• Activity
Which lines have the string "polar"? Copy all of them from the entries below.

***** Dataset records *****

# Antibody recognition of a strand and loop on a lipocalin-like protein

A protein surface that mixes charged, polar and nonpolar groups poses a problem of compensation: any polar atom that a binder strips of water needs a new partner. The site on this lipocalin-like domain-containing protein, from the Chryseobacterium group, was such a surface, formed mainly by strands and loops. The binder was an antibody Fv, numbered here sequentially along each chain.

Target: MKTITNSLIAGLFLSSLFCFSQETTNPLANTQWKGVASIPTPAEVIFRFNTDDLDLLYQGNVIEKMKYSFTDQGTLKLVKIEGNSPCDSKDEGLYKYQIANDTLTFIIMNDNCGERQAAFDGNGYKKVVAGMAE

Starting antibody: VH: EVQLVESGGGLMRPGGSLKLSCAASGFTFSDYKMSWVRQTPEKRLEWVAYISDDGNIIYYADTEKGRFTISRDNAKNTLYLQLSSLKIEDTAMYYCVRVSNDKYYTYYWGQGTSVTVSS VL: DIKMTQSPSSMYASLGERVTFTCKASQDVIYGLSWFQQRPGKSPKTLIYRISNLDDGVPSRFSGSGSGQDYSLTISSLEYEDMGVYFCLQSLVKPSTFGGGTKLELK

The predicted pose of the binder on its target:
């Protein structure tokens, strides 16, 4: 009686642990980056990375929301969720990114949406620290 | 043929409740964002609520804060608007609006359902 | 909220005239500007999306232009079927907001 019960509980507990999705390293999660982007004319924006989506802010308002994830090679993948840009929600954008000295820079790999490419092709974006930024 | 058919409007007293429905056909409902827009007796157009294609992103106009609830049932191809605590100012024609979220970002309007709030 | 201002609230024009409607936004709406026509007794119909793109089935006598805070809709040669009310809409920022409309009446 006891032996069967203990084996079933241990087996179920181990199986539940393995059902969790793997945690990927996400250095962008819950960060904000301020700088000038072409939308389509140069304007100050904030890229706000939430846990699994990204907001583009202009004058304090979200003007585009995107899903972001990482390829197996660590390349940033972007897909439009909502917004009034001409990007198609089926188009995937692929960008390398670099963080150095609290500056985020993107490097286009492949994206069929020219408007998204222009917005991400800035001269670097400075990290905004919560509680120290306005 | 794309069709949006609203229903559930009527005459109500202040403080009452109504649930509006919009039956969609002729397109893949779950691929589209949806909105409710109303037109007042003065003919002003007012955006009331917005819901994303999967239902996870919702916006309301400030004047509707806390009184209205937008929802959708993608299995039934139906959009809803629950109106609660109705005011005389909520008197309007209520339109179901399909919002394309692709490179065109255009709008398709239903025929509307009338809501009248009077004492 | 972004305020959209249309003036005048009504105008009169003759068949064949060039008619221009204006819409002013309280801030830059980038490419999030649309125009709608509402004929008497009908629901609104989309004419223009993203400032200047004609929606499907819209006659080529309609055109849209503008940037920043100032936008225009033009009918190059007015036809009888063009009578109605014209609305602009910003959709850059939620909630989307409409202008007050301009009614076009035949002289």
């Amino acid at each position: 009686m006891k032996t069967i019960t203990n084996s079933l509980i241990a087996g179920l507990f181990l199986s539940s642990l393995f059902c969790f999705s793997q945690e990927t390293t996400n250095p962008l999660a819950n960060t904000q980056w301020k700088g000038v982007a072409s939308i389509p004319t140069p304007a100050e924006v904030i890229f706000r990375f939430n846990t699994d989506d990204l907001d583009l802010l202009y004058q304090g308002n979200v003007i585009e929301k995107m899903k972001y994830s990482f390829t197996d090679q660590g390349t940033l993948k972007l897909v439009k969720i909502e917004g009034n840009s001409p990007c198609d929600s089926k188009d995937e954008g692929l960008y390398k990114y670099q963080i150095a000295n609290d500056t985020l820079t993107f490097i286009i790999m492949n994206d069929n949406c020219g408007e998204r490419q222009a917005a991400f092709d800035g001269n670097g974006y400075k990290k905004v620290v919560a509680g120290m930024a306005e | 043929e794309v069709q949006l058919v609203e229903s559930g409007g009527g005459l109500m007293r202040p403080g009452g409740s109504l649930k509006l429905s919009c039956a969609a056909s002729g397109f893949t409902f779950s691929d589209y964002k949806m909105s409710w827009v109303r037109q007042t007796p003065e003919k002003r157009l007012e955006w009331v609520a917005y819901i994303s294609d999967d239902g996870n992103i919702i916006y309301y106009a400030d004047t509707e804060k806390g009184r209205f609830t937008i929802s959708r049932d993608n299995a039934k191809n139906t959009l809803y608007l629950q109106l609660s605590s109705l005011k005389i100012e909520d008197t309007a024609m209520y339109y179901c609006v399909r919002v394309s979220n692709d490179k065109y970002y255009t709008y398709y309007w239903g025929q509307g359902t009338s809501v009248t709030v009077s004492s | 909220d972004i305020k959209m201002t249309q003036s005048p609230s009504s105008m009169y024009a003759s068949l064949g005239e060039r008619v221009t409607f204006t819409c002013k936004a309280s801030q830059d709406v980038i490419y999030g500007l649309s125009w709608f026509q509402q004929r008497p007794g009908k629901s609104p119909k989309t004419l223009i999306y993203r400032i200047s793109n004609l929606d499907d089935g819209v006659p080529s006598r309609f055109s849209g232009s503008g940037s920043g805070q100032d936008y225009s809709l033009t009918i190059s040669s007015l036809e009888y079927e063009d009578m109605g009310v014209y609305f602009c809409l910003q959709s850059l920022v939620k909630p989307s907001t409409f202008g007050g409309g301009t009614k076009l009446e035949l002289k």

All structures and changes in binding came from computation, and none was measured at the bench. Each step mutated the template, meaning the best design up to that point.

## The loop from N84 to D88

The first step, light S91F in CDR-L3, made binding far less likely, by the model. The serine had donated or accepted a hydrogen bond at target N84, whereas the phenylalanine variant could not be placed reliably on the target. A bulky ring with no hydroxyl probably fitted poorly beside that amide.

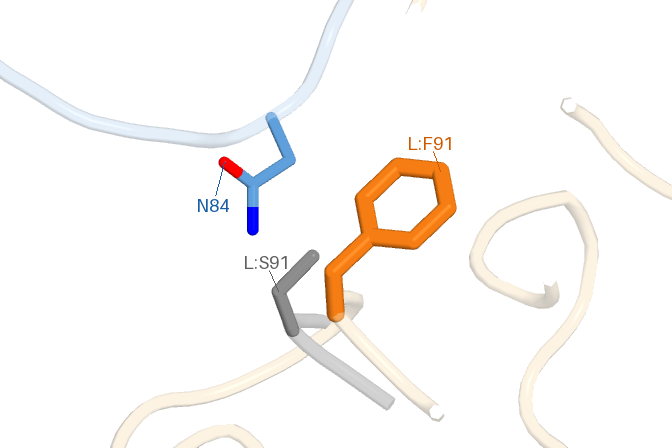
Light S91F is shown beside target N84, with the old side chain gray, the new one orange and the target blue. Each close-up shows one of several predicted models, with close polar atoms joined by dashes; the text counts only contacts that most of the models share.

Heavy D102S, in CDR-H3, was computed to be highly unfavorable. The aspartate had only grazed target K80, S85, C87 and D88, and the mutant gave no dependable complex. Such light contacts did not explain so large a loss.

*****

• Problem solution
A protein surface that mixes charged, polar and nonpolar groups poses a problem of compensation: any polar atom that a binder strips of water needs a new partner. The site on this lipocalin-like domain-containing protein, from the Chryseobacterium group, was such a surface, formed mainly by strands and loops. The binder was an antibody Fv, numbered here sequentially along each chain.
Light S91F is shown beside target N84, with the old side chain gray, the new one orange and the target blue. Each close-up shows one of several predicted models, with close polar atoms joined by dashes; the text counts only contacts that most of the models share.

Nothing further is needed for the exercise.